Estaba, por encima de todo, el valor. Alguien reparó, de súbito, que en aquel torero tan dotado para el arte había un impresionante fondo de valentía. Ahí estaba la evidencia de sus frecuentes percances -quizá fuera el torero de la época más castigado por los toros-, que nunca le arredraron. No había falta de técnica.Era, sencillamente, que los toros cogen y cuando se torea con hondura y sentimiento la cornada acaba siendo inevitable.

Buena parte de esas cogidas le sobrevinieron toreando a la verónica. De esta suerte -que, con la del natural, es el fundamento del toreo- hacía auténticas recreaciones y no tuvo parangón.

Decían los viejos aficionados que puestos juntos Curro Puya, Cagancho y Antonio Ordóñez en el toreo de capa, no se sabría a quién elegir.

La esencia del toreo de Curro Puya y de Cagancho -estilistas máximos de la verónica- seguramente iba implícita en el estilo de Ordóñez, que presentaba el capote, mecía el lance y lo ligaba con la gracia alada que sólo está al alcance de quienes han podido penetrar en la magia del toreo.

El propio maestro manifestó que la verónica era su fuerte. Nos lo comentó en cierta ocasión, con un matiz: "Es cuando toreo más a gusto pues siento que la ejecución de ese lance compendia todo el arte de torear".

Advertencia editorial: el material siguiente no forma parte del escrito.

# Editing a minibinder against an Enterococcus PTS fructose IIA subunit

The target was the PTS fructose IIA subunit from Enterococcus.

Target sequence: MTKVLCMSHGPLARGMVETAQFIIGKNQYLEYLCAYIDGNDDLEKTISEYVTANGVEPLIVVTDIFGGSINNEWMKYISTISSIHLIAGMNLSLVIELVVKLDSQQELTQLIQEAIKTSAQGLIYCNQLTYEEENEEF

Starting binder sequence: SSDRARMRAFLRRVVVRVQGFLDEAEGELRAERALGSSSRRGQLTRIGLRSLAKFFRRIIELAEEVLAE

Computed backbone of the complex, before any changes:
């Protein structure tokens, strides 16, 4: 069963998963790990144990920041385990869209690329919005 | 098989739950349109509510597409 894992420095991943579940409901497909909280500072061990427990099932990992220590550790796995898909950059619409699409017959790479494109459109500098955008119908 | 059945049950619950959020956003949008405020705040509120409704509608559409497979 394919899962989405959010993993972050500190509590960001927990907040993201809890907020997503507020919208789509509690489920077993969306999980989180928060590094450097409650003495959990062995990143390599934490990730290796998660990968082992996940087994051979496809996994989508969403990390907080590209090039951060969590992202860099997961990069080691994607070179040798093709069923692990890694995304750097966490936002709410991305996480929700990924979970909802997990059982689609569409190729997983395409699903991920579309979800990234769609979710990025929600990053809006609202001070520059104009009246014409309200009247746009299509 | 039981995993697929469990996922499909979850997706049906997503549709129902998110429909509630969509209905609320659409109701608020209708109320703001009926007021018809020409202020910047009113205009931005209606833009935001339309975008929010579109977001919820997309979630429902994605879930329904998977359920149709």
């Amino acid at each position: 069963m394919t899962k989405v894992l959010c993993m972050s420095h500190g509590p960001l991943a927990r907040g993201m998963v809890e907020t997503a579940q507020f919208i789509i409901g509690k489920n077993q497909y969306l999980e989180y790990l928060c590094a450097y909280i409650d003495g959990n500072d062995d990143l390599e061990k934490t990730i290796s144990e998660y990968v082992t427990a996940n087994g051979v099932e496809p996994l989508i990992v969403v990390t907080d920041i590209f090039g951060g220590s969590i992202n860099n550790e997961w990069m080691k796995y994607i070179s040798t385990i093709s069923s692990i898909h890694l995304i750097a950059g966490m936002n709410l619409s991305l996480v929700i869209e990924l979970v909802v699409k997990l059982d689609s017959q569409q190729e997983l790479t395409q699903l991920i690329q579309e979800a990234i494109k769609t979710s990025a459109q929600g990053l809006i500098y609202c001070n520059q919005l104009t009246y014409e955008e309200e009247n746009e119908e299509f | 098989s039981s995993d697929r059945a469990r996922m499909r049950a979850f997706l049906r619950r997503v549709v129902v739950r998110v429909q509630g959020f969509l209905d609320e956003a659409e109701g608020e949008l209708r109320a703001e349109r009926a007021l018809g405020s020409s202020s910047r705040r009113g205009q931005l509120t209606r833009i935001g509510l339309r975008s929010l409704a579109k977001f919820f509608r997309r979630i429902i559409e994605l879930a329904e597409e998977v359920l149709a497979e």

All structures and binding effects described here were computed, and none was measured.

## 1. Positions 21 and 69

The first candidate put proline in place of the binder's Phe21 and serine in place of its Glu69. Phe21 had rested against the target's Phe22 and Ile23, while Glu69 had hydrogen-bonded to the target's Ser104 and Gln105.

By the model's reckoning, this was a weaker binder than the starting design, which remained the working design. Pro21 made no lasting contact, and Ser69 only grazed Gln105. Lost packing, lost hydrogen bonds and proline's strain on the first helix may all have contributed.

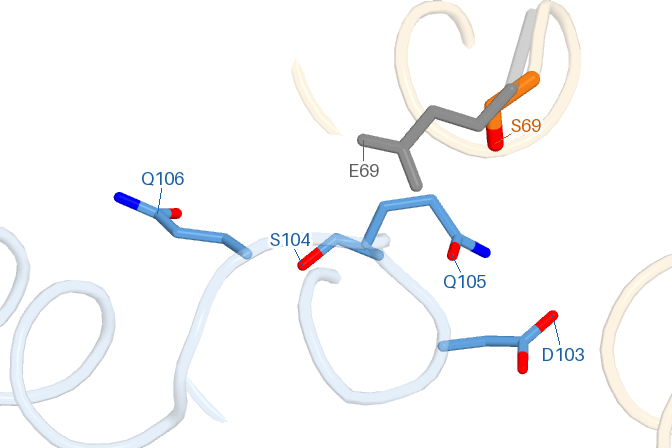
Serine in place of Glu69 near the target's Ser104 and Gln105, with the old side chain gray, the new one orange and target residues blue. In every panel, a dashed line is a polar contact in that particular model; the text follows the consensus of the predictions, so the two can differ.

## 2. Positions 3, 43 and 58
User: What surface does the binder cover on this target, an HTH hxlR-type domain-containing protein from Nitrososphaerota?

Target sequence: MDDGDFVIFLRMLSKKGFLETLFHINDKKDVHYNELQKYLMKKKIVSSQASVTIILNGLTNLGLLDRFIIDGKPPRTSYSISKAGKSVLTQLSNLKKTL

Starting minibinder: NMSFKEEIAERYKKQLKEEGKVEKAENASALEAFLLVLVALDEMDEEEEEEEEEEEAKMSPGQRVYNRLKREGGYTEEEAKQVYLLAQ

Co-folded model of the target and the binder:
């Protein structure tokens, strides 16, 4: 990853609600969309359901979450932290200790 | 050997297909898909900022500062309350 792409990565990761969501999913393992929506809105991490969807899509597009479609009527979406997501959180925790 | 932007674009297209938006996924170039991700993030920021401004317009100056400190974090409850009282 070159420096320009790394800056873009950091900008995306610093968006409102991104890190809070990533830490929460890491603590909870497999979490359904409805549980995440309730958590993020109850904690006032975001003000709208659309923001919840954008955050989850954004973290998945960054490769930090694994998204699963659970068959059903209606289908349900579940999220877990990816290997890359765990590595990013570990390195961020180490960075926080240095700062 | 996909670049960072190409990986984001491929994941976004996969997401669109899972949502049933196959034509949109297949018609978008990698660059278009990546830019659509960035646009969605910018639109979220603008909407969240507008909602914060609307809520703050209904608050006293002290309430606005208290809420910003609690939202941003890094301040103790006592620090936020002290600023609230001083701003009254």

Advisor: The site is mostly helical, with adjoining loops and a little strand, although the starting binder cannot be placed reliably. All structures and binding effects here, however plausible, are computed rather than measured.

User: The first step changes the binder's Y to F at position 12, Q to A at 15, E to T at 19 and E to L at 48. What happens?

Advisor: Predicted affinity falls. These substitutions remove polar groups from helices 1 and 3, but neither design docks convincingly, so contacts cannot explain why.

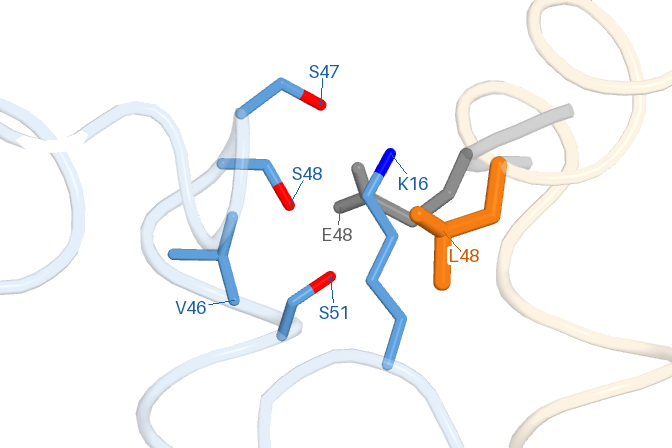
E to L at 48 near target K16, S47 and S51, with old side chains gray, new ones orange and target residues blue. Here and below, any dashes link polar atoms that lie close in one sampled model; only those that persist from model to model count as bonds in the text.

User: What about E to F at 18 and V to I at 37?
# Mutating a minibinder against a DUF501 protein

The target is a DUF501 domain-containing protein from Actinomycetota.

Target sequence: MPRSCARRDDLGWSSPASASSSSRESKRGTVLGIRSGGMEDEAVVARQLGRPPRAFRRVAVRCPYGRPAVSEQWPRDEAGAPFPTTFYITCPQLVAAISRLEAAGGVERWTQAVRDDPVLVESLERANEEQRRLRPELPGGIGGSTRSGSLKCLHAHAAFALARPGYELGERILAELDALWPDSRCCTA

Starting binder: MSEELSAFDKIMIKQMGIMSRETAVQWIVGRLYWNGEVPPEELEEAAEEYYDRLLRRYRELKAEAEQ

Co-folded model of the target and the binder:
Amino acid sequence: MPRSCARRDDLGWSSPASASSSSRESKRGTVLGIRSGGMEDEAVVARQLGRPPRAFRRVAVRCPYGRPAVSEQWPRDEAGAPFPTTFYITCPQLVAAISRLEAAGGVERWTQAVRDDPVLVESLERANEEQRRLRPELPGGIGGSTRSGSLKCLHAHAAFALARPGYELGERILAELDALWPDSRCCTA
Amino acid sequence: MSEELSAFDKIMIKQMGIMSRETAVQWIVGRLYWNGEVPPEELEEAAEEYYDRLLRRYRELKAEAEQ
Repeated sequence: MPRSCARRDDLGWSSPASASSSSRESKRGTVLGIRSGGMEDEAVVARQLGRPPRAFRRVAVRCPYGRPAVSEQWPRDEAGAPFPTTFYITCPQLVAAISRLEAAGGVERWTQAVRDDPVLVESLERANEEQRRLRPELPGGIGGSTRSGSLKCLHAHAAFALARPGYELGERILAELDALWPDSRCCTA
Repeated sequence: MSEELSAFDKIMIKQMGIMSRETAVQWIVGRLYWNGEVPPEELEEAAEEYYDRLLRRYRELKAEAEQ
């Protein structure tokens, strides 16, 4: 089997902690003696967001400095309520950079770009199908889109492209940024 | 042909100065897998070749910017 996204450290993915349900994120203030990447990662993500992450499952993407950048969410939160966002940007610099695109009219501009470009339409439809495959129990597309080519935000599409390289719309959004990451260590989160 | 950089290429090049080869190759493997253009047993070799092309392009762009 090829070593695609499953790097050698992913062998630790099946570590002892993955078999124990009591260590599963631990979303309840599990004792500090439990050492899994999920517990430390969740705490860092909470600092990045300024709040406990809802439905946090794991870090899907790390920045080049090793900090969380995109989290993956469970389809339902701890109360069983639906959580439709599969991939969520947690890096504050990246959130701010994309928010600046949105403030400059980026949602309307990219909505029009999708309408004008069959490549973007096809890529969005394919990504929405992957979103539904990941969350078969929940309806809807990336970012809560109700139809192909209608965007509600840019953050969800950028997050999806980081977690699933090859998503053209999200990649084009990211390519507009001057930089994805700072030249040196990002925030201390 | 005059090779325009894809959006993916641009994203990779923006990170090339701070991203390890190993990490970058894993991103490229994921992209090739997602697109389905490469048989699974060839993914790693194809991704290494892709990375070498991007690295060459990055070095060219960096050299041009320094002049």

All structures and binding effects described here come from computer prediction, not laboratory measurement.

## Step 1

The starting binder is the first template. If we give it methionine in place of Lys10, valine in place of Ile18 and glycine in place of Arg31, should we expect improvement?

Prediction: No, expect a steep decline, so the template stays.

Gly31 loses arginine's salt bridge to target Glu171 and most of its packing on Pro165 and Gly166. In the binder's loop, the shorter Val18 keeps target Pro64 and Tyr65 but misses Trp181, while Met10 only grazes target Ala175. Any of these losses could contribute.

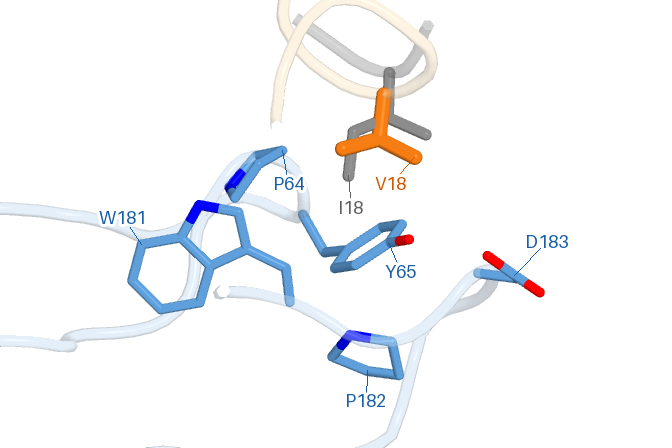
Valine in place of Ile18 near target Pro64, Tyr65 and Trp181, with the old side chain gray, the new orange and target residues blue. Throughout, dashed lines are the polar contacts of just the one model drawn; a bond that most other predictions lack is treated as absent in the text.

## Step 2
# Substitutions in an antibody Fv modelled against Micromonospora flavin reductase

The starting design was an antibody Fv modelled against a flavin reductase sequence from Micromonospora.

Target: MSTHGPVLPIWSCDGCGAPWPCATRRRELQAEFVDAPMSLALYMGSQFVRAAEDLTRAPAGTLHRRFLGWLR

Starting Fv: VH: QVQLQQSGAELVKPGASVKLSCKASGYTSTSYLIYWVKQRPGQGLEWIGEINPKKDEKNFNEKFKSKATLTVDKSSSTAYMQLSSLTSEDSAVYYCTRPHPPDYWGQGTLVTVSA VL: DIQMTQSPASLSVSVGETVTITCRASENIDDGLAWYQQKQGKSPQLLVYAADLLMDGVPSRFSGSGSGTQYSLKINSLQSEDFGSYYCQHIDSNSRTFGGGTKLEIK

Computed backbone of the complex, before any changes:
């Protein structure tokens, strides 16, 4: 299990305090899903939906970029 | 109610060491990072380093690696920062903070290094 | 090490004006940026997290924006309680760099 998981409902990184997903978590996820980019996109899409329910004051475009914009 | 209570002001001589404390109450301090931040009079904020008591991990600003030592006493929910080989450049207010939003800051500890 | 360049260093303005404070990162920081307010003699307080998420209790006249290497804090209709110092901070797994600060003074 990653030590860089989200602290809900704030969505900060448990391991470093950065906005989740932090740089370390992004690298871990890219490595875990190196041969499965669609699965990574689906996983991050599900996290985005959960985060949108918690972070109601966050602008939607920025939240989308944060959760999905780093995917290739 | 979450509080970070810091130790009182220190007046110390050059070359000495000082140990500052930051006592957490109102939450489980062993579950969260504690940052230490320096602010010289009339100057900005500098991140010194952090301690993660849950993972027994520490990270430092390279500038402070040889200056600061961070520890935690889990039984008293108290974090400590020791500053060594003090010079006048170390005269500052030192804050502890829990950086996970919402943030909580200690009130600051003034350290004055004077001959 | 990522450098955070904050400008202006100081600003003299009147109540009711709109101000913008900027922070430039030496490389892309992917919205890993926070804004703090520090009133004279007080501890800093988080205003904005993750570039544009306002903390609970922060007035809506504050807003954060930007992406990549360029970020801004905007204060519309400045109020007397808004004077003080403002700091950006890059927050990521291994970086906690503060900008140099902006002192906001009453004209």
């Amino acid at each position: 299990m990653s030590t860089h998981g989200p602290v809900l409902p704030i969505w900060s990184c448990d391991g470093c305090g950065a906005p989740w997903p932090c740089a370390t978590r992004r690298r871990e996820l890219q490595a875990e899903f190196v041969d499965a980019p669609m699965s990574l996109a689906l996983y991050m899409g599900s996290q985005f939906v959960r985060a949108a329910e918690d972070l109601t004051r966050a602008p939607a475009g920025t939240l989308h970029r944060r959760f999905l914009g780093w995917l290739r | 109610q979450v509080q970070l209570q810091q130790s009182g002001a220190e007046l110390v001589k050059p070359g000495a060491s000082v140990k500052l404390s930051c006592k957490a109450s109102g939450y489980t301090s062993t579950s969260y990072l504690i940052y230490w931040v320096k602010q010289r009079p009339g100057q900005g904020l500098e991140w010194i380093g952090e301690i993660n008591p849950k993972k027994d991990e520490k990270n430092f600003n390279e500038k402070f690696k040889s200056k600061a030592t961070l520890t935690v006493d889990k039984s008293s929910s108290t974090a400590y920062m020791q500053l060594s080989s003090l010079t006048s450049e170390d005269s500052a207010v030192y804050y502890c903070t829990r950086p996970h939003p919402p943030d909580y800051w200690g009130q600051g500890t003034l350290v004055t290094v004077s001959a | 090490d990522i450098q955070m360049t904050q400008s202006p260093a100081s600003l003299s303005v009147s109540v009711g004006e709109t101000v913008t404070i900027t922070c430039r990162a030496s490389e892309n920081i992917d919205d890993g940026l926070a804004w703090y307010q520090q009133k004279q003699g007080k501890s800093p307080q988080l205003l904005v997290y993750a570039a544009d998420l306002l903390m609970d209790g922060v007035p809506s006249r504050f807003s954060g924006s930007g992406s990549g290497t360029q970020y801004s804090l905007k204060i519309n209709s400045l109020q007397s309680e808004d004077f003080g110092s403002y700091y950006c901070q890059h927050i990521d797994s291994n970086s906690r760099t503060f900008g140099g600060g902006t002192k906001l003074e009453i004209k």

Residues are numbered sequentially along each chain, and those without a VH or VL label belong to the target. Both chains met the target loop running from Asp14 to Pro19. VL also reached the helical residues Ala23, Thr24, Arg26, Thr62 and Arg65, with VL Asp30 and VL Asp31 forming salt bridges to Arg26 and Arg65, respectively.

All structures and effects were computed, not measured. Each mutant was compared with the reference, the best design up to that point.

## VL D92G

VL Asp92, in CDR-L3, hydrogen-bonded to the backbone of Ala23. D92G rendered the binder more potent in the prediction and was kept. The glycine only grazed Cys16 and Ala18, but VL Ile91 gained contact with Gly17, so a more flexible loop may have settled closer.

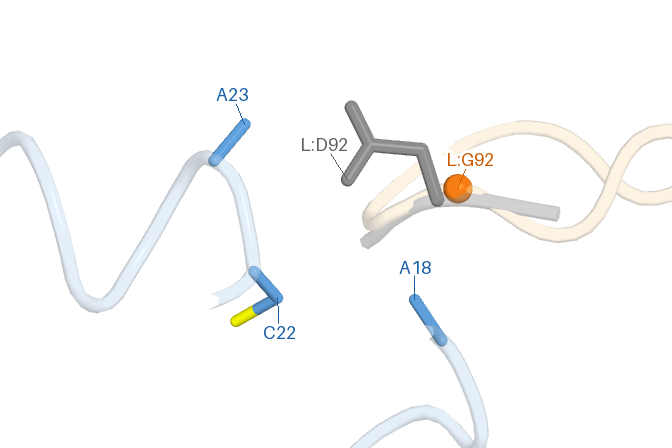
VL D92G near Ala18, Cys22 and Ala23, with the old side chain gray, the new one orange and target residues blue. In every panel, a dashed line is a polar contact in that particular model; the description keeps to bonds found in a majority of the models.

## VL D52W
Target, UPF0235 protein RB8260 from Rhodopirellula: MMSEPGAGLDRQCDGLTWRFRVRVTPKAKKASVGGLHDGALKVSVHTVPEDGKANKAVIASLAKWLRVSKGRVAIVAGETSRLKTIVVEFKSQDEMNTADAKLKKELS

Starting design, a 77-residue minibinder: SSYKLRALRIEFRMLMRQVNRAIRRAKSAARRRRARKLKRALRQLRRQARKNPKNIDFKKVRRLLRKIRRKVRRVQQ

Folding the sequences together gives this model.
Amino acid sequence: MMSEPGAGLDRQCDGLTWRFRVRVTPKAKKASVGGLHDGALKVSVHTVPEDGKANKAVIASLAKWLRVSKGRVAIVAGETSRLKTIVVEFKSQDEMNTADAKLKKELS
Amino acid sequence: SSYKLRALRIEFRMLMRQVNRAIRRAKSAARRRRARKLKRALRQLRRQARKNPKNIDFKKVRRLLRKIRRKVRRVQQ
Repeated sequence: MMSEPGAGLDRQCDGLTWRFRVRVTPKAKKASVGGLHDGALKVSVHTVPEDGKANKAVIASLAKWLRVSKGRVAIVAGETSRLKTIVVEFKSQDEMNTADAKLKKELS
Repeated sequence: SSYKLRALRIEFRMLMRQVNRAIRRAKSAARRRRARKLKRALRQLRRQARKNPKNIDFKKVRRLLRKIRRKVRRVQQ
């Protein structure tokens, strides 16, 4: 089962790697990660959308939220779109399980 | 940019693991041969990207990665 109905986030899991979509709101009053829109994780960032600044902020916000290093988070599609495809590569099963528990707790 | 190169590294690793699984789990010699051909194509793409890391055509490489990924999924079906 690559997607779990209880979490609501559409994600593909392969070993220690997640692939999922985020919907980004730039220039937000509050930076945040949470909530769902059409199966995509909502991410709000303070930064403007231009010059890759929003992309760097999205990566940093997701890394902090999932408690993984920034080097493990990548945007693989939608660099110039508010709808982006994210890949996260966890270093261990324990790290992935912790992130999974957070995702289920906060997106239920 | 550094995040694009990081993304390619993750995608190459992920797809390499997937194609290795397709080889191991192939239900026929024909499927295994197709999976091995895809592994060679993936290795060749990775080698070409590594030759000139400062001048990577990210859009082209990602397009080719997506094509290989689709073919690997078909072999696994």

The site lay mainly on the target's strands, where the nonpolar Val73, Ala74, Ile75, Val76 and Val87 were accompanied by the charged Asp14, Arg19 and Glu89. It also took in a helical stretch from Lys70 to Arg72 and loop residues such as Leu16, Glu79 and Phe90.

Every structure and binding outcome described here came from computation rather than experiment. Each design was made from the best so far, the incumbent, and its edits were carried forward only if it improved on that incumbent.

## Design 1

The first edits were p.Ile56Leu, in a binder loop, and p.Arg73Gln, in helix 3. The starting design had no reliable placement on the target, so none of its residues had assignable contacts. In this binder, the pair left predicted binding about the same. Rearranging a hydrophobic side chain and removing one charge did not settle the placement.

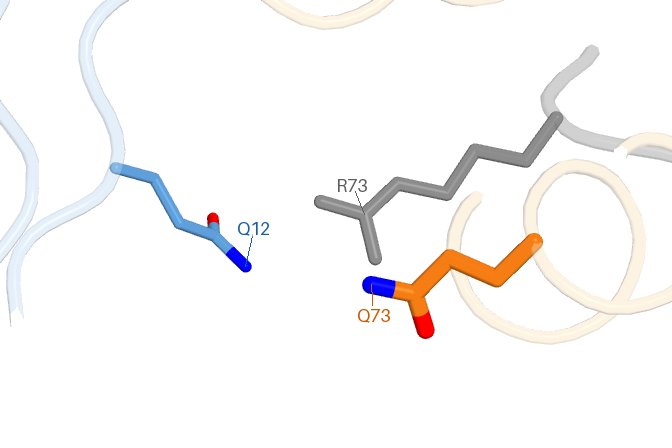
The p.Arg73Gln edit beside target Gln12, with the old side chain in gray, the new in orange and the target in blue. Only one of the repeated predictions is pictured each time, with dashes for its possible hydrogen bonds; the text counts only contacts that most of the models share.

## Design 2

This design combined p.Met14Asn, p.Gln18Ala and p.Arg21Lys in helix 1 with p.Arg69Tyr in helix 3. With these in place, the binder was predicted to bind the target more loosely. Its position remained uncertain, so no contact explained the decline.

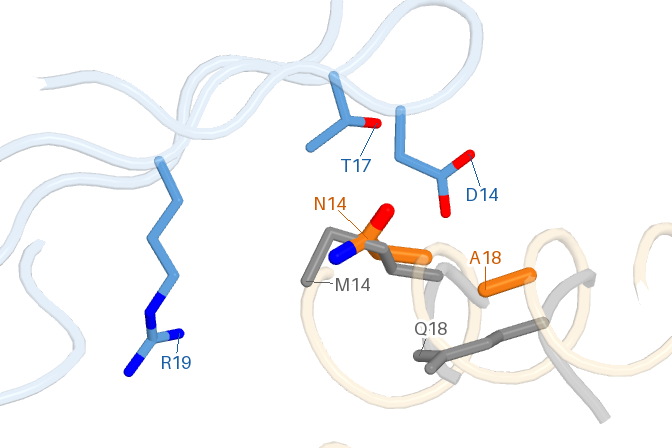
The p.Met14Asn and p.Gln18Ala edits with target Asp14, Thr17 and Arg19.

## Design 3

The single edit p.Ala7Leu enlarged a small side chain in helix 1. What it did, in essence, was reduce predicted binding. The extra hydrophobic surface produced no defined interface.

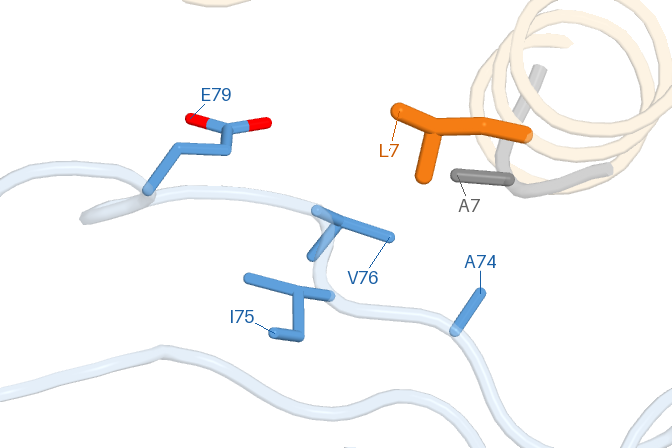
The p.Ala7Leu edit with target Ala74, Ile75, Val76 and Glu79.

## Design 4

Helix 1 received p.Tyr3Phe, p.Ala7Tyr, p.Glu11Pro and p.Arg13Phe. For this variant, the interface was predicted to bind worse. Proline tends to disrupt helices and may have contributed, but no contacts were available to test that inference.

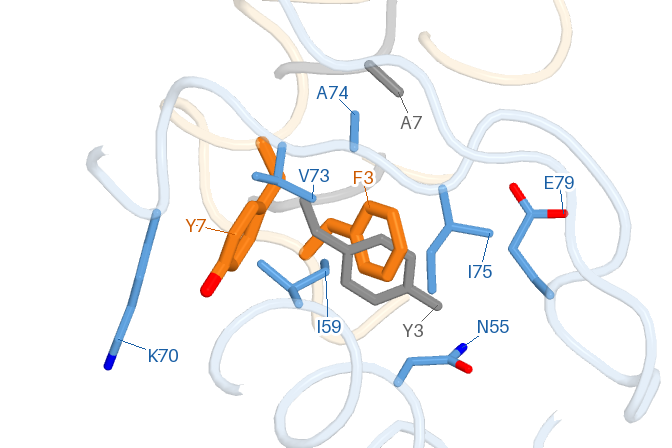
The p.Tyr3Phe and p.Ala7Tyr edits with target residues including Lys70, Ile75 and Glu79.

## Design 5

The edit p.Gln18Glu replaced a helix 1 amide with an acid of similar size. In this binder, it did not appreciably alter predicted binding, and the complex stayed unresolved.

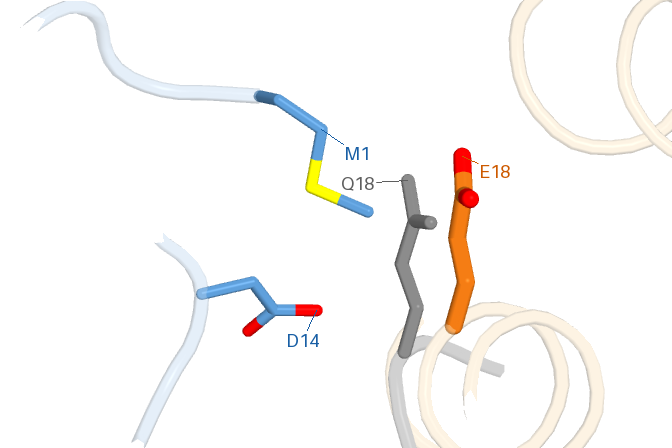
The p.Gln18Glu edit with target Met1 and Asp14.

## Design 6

También fue sublime con la muleta. Hay faenas de Antonio Ordóñez memorables, y uno tiene en el recuerdo la categoría, a su vez enciplopédica e inspirada, de la que le cuajó a un Pablo Romero en Madrid allá por la década de los sesenta. Pero la grandeza surgía siempre en los detalles. Había momentos; rasgos de genialidad en una determinada tanda, la hondura de sus pases de pecho, la majeza de las trincherillas, el aroma de los abaniqueos y de los adornos, la solemnidad y la gracia para irse toreramente de la cara del toro.

Antonio Ordóñez fue coetáneo de toreros tremendistas que gozaron de enorme popularidad -desde Litri a El Cordobés, con quien nunca alternó, pasando por Chamaco- y ya podían estos alborotar los cosos con sus alardes, que ninguno asumía tanto riesgo ni desplegaba tanto valor como Ordóñez en la interpretación relajada de las suertes. Y la competencia resultaba imposible.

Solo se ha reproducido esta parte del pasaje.